Now I’ll discuss each of the three categories of memory you’d have to scan:
The callstacks of each thread
For this, you’ll have to be able to query your thread manager for the top & bottom of each thread’s stacks. If you can only get the current stack pointer for each thread, then you may be able to use a “backtrace” API to get a list of function return addresses on that stack. From that, you can scan back toward each stack’s base (which you don’t know), ticking off each return address in order until you get to the last return address, where you’ve then found the stack base (or close enough). And for the “current thread”, be sure to not include any stackframes associated with your memory manager; i.e., back up a few stackframes & ignore the ones associated with your garbage collector, or else you might find addresses of leaked allocations in your garbage collector’s local variables and mistake them for
Within heap allocations themselves
Heap objects can reference each other, and you could have a network of leaked objects that all reference each other yet as a group, they are leaked. You don't want to see their pointers to each other & treat them as "in-use", so you have to handle these carefully... and last. Once all other categories are finished, you can collapse/split your flat array of void* allocation addresses, making a separate list of "considered in-use" allocations and "not yet verified" allocations. Scan through the "considered in-use" allocations looking for potential pointers to allocations still in the "not yet verified" list. As you find any, move them from the "not yet verified" list to the end of the "considered in-use" list so that you'll eventually scan those as well.
In statically allocated writable memory (.bss & .data/.sdata, but not
.rdata/.rodata)
For this, you’ll need to get symbols from your linker to the start & end (or length) of each of these sections. If such symbols don’t already exist or you can’t get that information from a platform API, you’ll need to get your linker command script (linker script) and modify it to add & initialize global symbols to the start address & end address (or length) of each of these sections. The .bss section contains uninitialized global, file scope, and class static data members. The .data/.sdata section(s) contain non-const pre-initialized global, file scope, and class static data members. You don’t need to worry about the .rdata/.rodata section(s) because your program won’t be writing heap-allocation addresses into static const data.
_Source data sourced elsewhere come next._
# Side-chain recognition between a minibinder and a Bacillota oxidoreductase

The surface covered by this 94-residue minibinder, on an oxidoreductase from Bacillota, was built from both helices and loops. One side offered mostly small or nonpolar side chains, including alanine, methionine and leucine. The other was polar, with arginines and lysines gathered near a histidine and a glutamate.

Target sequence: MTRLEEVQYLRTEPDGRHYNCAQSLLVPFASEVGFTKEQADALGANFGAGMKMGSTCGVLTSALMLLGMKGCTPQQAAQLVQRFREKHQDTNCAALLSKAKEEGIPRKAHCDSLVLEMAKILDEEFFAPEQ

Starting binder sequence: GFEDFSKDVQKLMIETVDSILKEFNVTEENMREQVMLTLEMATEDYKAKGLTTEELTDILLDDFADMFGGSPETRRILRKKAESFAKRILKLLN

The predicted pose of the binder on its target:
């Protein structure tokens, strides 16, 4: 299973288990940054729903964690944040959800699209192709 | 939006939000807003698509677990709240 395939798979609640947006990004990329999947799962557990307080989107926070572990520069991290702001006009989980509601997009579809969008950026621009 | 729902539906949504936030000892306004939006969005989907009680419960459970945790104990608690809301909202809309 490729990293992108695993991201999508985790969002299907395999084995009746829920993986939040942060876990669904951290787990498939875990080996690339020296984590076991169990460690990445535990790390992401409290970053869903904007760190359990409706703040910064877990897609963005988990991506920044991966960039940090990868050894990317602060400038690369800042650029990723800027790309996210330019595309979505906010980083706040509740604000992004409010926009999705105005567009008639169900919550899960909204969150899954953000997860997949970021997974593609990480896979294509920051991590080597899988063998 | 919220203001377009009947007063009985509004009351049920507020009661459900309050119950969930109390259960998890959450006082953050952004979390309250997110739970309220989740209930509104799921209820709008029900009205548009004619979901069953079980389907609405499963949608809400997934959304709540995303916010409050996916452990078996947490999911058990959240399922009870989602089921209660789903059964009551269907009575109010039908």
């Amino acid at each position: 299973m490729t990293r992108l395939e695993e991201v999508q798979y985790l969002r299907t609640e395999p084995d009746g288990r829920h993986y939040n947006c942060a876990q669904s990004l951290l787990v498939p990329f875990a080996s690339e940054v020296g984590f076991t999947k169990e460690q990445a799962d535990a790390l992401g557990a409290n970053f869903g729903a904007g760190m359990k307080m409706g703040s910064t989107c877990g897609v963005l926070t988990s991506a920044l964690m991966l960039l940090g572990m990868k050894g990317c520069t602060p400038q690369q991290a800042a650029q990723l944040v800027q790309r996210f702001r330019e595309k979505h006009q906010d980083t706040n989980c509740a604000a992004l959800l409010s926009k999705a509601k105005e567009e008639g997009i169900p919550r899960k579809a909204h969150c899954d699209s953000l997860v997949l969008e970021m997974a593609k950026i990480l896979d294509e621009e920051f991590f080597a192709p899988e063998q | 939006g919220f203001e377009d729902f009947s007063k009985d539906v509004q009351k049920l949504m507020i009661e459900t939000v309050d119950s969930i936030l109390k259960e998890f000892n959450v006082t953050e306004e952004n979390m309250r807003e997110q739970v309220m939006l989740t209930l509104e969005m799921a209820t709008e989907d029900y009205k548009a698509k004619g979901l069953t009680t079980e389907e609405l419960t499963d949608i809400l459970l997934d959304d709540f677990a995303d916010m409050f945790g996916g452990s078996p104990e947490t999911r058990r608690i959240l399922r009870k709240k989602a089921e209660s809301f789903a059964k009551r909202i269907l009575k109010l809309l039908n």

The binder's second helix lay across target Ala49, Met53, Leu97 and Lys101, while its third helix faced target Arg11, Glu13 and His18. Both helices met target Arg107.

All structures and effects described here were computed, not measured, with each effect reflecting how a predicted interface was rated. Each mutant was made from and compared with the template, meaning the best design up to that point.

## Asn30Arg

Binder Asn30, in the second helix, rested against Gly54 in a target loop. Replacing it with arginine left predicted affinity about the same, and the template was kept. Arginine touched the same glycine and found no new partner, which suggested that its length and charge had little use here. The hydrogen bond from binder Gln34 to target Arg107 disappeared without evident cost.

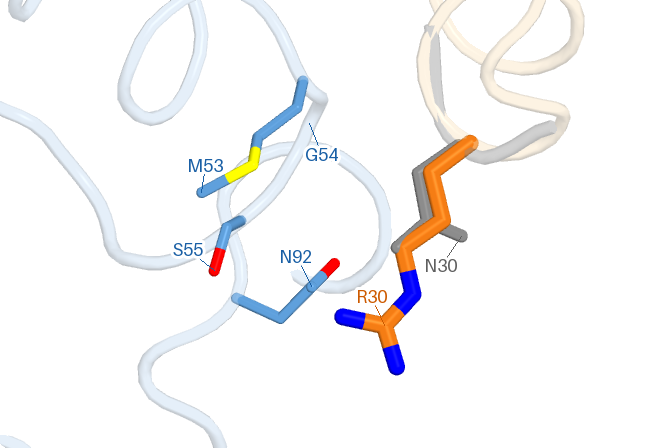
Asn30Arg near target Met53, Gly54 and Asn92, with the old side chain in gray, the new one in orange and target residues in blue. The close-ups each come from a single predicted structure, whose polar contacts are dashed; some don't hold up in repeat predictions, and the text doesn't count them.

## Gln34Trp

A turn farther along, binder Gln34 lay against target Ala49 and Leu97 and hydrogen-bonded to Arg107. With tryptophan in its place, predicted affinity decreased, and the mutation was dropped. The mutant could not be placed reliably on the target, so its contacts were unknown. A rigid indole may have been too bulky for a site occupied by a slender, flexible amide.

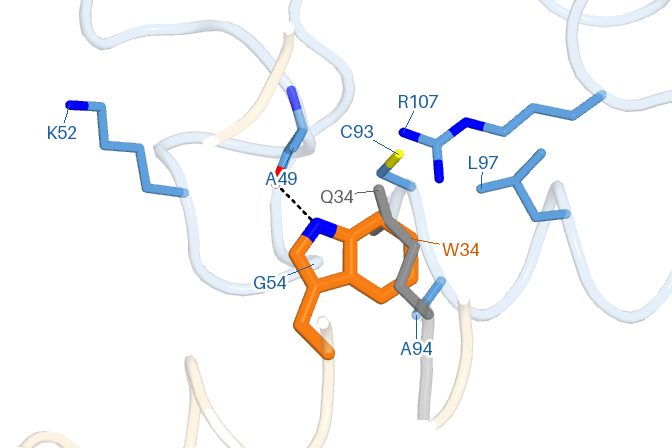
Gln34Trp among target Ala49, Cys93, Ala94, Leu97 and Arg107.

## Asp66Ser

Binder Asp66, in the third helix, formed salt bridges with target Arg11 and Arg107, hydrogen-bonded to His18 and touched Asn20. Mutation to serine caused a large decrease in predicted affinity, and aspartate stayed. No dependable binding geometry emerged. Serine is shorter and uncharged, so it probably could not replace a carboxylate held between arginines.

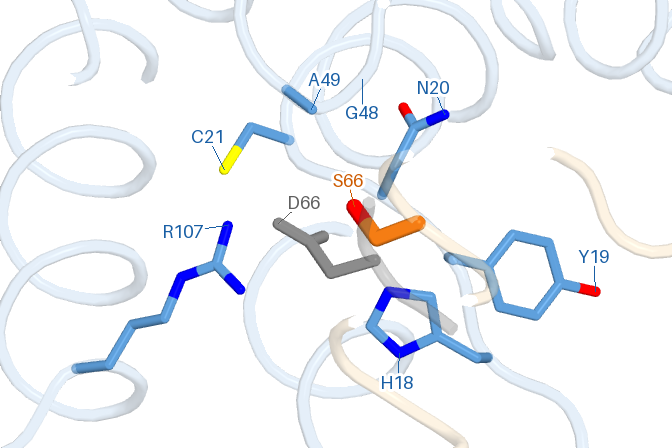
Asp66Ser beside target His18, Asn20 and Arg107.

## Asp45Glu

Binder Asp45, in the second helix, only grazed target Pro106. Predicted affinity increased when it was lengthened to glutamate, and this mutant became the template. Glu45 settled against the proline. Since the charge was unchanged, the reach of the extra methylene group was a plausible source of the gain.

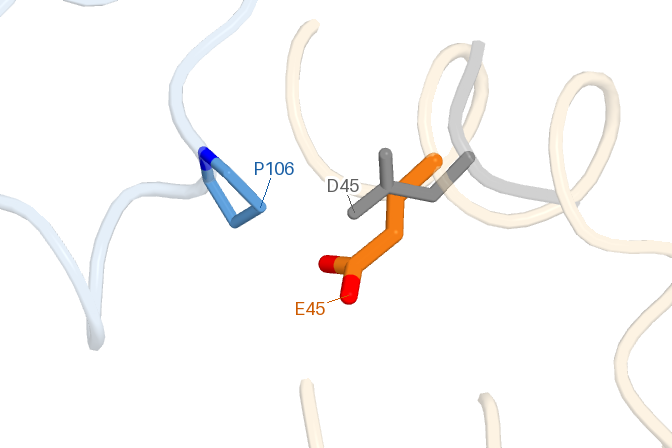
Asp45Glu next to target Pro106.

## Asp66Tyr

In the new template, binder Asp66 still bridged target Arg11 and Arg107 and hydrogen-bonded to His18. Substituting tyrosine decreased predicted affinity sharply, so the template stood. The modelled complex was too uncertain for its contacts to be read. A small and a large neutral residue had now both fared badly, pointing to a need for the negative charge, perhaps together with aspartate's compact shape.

In thread-local storage space for each thread
For this, you’ll have to be able to query your thread manager for the thread-local storage space for each thread, or else part of the startup of each thread must be to add its thread-local storage to a list of thread-local space for the application, and remove it when the thread exits.
If you’re still on board and want to do this, by now you’ve probably realized it’s a bigger project than you may have initially thought. Let me know how it goes!